From the listing below, copy each line that contains the word "keeps".
☆ ☆ ☆
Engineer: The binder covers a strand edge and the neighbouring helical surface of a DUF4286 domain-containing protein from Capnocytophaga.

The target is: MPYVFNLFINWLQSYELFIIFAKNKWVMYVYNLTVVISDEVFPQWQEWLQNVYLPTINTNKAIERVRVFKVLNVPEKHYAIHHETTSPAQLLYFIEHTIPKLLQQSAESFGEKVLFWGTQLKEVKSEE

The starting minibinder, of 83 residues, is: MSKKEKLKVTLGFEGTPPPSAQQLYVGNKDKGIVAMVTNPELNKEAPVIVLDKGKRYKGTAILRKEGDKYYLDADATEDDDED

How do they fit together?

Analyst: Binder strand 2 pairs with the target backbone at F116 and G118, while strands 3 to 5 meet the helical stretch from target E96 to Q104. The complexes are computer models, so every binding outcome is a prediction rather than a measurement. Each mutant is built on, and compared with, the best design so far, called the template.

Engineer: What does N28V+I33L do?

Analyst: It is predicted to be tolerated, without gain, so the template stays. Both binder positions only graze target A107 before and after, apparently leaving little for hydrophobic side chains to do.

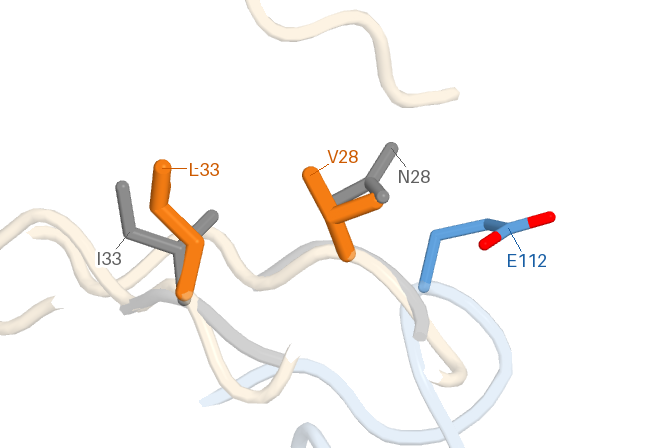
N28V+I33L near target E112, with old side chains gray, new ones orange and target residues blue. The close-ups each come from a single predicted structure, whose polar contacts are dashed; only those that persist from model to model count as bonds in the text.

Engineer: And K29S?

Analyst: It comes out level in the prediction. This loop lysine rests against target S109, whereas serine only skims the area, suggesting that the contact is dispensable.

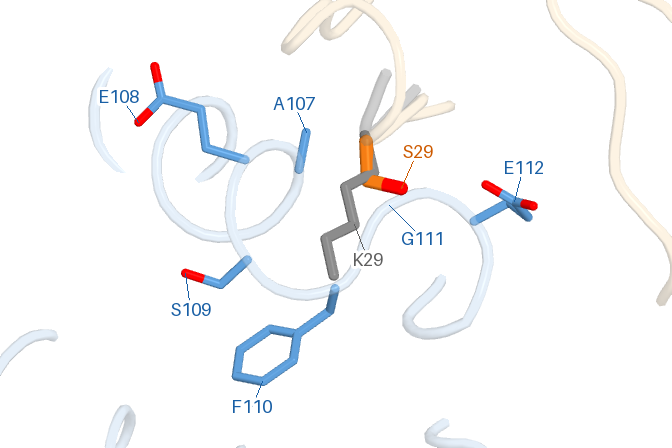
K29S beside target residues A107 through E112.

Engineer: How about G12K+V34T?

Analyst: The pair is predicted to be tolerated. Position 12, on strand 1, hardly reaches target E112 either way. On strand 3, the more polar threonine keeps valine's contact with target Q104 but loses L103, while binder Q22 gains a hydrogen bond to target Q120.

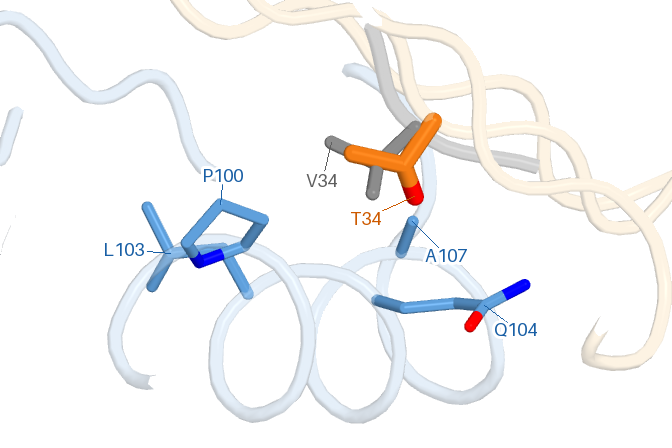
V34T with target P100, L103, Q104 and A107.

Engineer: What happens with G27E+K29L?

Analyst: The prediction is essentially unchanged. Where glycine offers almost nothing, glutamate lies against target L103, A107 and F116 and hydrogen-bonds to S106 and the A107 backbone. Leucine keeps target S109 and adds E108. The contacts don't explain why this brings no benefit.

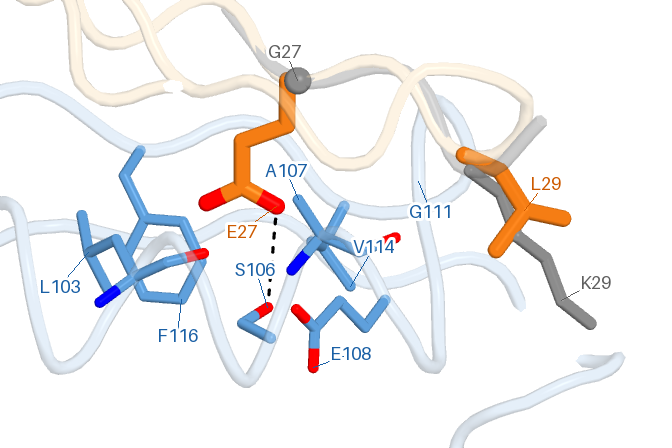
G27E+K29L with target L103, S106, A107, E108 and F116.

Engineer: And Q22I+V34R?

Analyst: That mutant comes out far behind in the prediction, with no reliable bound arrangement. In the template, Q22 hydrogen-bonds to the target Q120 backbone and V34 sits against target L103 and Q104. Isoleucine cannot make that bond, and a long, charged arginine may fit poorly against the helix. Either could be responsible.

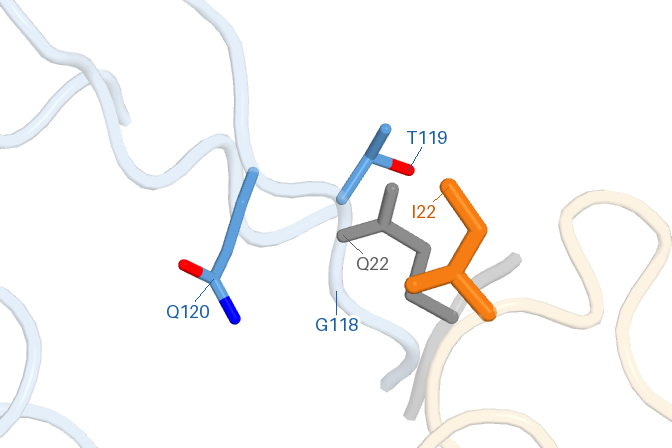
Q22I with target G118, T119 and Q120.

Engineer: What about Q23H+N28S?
☆ ☆ ☆
▶ **RESPONSE TO THE EXERCISE**:
Analyst: The pair is predicted to be tolerated. Position 12, on strand 1, hardly reaches target E112 either way. On strand 3, the more polar threonine keeps valine's contact with target Q104 but loses L103, while binder Q22 gains a hydrogen bond to target Q120.
Analyst: The prediction is essentially unchanged. Where glycine offers almost nothing, glutamate lies against target L103, A107 and F116 and hydrogen-bonds to S106 and the A107 backbone. Leucine keeps target S109 and adds E108. The contacts don't explain why this brings no benefit.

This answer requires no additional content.